> Your goal
Return, from the listing that follows, each line containing the word "cause".

______________________________

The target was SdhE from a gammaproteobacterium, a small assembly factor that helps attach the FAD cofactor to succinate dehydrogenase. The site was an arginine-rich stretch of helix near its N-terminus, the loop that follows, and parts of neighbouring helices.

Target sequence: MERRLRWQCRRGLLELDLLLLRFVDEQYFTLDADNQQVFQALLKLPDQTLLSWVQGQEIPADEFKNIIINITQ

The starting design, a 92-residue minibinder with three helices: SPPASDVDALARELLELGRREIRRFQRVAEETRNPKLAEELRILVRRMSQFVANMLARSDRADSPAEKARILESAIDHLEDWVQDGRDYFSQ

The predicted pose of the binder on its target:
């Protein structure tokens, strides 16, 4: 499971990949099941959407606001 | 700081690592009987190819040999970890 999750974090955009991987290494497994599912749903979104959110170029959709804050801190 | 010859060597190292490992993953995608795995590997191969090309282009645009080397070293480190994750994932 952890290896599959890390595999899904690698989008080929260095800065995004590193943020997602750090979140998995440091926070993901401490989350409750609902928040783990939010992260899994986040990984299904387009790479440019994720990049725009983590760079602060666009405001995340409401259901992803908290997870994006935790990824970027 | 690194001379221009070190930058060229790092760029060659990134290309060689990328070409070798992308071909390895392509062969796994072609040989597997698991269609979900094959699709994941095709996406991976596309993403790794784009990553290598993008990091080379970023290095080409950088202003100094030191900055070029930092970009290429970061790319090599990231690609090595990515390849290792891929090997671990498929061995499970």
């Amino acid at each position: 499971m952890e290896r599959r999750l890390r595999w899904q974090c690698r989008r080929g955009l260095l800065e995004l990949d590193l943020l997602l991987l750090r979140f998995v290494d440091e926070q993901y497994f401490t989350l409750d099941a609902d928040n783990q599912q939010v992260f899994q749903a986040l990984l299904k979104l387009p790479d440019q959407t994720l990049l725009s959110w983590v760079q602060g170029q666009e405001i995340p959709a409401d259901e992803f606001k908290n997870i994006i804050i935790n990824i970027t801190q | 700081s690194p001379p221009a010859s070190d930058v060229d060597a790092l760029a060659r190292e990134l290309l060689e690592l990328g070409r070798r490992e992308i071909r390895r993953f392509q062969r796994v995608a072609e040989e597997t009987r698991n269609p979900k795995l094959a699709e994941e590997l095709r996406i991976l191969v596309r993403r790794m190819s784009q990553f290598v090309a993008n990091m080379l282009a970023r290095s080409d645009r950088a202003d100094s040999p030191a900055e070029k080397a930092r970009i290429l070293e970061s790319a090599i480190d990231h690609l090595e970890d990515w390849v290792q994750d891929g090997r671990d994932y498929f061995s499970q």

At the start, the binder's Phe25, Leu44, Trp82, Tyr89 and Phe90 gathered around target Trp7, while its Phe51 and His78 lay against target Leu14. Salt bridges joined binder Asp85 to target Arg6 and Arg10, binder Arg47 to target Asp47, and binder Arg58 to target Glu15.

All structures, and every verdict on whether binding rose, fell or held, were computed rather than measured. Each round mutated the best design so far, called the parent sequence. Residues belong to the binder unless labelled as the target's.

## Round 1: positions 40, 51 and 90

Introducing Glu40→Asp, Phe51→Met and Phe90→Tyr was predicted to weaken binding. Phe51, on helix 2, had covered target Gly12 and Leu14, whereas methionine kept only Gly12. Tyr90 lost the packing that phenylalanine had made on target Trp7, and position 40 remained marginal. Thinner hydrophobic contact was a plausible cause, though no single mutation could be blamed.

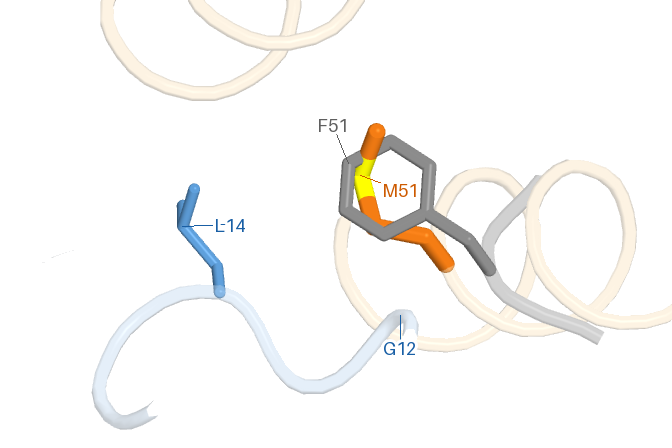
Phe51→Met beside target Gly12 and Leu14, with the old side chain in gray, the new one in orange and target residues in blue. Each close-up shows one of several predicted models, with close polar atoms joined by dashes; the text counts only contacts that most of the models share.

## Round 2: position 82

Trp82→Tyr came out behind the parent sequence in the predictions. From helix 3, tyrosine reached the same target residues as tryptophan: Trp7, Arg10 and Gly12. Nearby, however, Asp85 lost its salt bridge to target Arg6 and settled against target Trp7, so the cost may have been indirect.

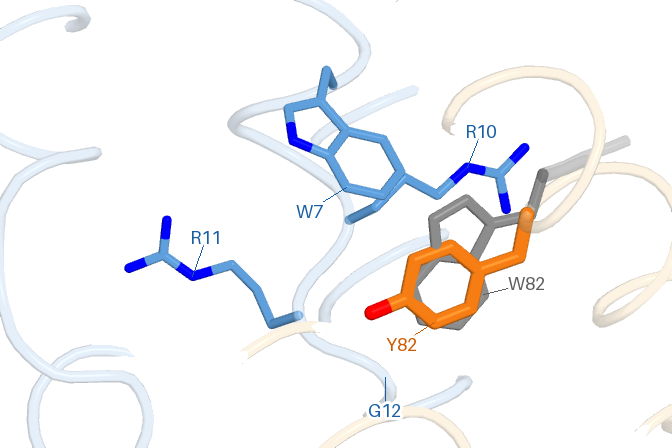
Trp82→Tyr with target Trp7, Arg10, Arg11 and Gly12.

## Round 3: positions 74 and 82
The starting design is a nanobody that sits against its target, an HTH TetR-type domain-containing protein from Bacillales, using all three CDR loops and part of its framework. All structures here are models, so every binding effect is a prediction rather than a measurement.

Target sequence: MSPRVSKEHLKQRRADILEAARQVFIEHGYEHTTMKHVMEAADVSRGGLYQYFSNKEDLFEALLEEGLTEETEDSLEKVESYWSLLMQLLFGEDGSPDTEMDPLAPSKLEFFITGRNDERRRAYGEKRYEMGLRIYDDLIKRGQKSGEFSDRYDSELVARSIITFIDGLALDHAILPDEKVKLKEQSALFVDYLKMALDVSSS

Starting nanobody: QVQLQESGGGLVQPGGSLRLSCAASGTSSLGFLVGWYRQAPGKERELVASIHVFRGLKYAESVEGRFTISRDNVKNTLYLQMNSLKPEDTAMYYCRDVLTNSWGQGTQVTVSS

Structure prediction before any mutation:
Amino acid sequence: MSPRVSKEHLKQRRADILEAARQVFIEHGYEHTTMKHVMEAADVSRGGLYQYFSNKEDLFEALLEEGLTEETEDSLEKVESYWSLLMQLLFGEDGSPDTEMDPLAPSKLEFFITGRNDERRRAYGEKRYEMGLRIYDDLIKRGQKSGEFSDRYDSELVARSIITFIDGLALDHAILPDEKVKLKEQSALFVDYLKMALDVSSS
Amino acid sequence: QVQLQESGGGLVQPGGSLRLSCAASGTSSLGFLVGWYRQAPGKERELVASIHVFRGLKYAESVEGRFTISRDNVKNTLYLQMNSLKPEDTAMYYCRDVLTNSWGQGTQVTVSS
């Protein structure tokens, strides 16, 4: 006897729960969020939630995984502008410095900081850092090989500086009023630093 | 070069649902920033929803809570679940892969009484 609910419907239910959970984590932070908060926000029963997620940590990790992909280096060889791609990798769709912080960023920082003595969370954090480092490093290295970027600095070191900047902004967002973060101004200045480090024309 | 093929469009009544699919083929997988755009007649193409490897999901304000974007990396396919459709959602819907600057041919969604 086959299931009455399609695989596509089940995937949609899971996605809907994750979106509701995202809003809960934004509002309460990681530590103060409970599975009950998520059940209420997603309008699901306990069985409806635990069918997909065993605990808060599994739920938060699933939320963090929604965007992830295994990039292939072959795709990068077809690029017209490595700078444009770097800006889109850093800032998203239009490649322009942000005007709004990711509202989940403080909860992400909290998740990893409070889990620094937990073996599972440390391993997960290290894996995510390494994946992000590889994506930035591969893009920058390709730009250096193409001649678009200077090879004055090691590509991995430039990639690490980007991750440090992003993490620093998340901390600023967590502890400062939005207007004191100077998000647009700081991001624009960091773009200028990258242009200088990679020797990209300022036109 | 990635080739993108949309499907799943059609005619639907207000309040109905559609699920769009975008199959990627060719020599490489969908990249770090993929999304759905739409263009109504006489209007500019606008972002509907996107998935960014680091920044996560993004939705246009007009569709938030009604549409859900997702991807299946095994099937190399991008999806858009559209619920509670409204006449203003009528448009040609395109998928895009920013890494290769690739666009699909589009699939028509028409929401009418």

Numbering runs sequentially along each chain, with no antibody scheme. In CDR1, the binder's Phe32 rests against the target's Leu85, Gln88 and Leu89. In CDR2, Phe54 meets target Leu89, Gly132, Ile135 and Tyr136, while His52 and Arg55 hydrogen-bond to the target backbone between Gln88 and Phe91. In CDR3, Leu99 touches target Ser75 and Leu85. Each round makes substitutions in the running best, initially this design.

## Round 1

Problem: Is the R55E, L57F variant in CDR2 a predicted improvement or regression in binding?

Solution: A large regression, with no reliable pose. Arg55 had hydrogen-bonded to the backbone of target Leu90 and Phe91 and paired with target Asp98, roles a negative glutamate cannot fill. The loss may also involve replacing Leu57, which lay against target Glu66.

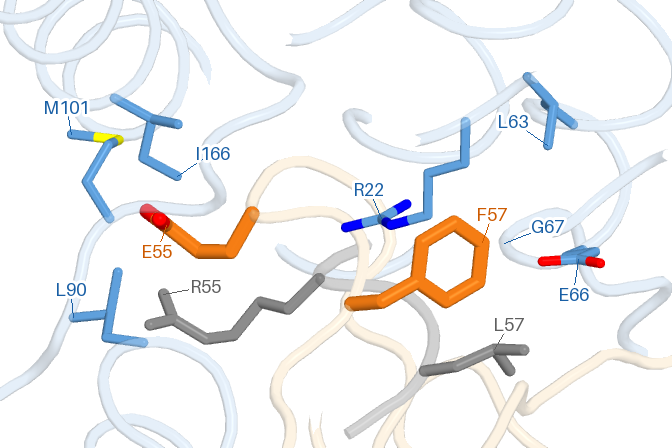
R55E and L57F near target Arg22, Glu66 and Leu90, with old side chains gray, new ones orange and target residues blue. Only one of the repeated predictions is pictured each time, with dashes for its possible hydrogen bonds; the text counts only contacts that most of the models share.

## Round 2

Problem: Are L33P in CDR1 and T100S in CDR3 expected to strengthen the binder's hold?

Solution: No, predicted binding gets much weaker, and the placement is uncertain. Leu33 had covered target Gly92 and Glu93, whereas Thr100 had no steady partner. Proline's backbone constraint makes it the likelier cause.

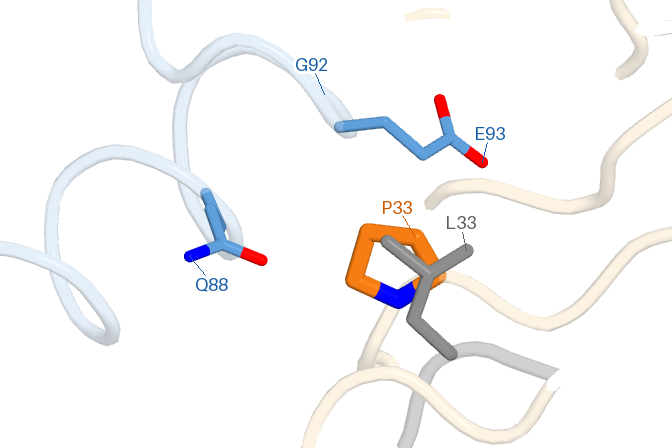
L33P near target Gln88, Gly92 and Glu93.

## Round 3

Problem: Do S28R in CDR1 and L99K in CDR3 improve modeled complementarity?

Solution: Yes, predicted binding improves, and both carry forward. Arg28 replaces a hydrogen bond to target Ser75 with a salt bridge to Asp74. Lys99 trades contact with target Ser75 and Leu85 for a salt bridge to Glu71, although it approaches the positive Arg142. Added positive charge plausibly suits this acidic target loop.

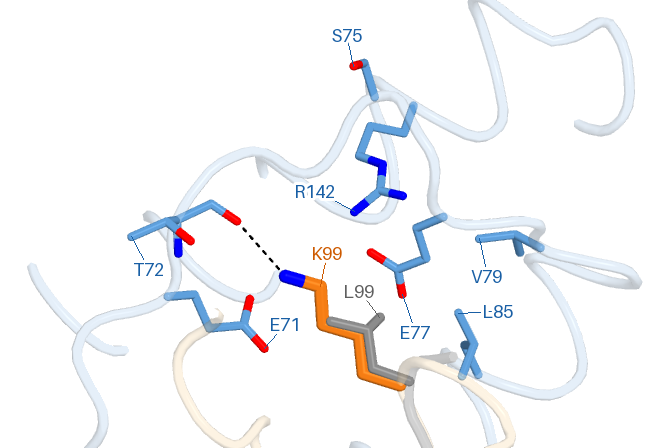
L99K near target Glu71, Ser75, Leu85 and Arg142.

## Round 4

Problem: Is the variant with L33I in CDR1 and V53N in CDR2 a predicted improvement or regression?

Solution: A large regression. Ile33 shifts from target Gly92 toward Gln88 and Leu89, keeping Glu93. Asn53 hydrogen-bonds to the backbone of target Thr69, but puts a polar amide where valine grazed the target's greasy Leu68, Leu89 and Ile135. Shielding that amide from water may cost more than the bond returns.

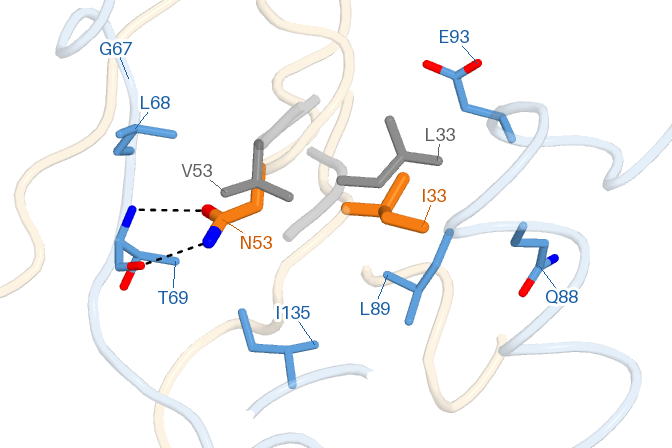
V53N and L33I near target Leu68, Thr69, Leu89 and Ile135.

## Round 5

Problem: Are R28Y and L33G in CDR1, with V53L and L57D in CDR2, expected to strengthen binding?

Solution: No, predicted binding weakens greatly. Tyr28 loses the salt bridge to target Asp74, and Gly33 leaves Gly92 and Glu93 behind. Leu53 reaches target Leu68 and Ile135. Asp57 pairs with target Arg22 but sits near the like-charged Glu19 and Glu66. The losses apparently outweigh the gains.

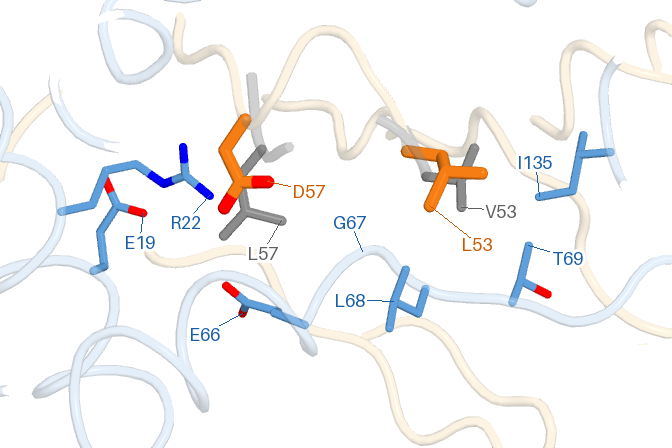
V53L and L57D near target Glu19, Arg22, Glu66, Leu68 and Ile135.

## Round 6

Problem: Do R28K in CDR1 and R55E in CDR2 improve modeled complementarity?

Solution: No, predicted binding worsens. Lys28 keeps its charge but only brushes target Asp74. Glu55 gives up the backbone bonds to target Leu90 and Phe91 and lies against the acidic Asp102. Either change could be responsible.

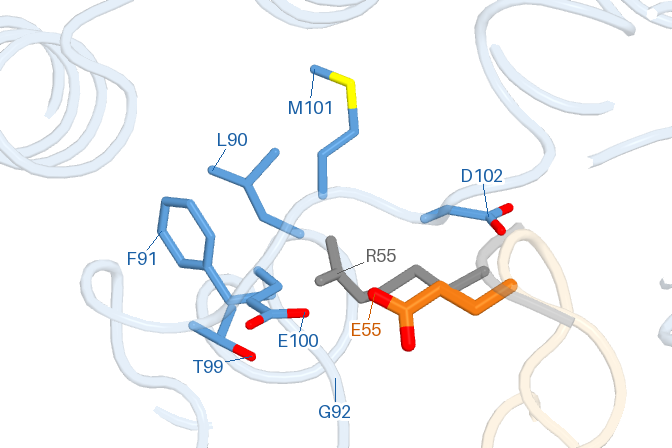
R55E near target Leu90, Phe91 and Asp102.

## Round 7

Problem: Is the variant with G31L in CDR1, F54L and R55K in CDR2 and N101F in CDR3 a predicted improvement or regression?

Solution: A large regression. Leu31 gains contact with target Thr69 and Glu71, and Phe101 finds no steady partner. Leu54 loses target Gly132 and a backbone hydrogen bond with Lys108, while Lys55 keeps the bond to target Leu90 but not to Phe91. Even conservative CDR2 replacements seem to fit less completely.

______________________________

> Answer below
Introducing Glu40→Asp, Phe51→Met and Phe90→Tyr was predicted to weaken binding. Phe51, on helix 2, had covered target Gly12 and Leu14, whereas methionine kept only Gly12. Tyr90 lost the packing that phenylalanine had made on target Trp7, and position 40 remained marginal. Thinner hydrophobic contact was a plausible cause, though no single mutation could be blamed.
Solution: No, predicted binding gets much weaker, and the placement is uncertain. Leu33 had covered target Gly92 and Glu93, whereas Thr100 had no steady partner. Proline's backbone constraint makes it the likelier cause.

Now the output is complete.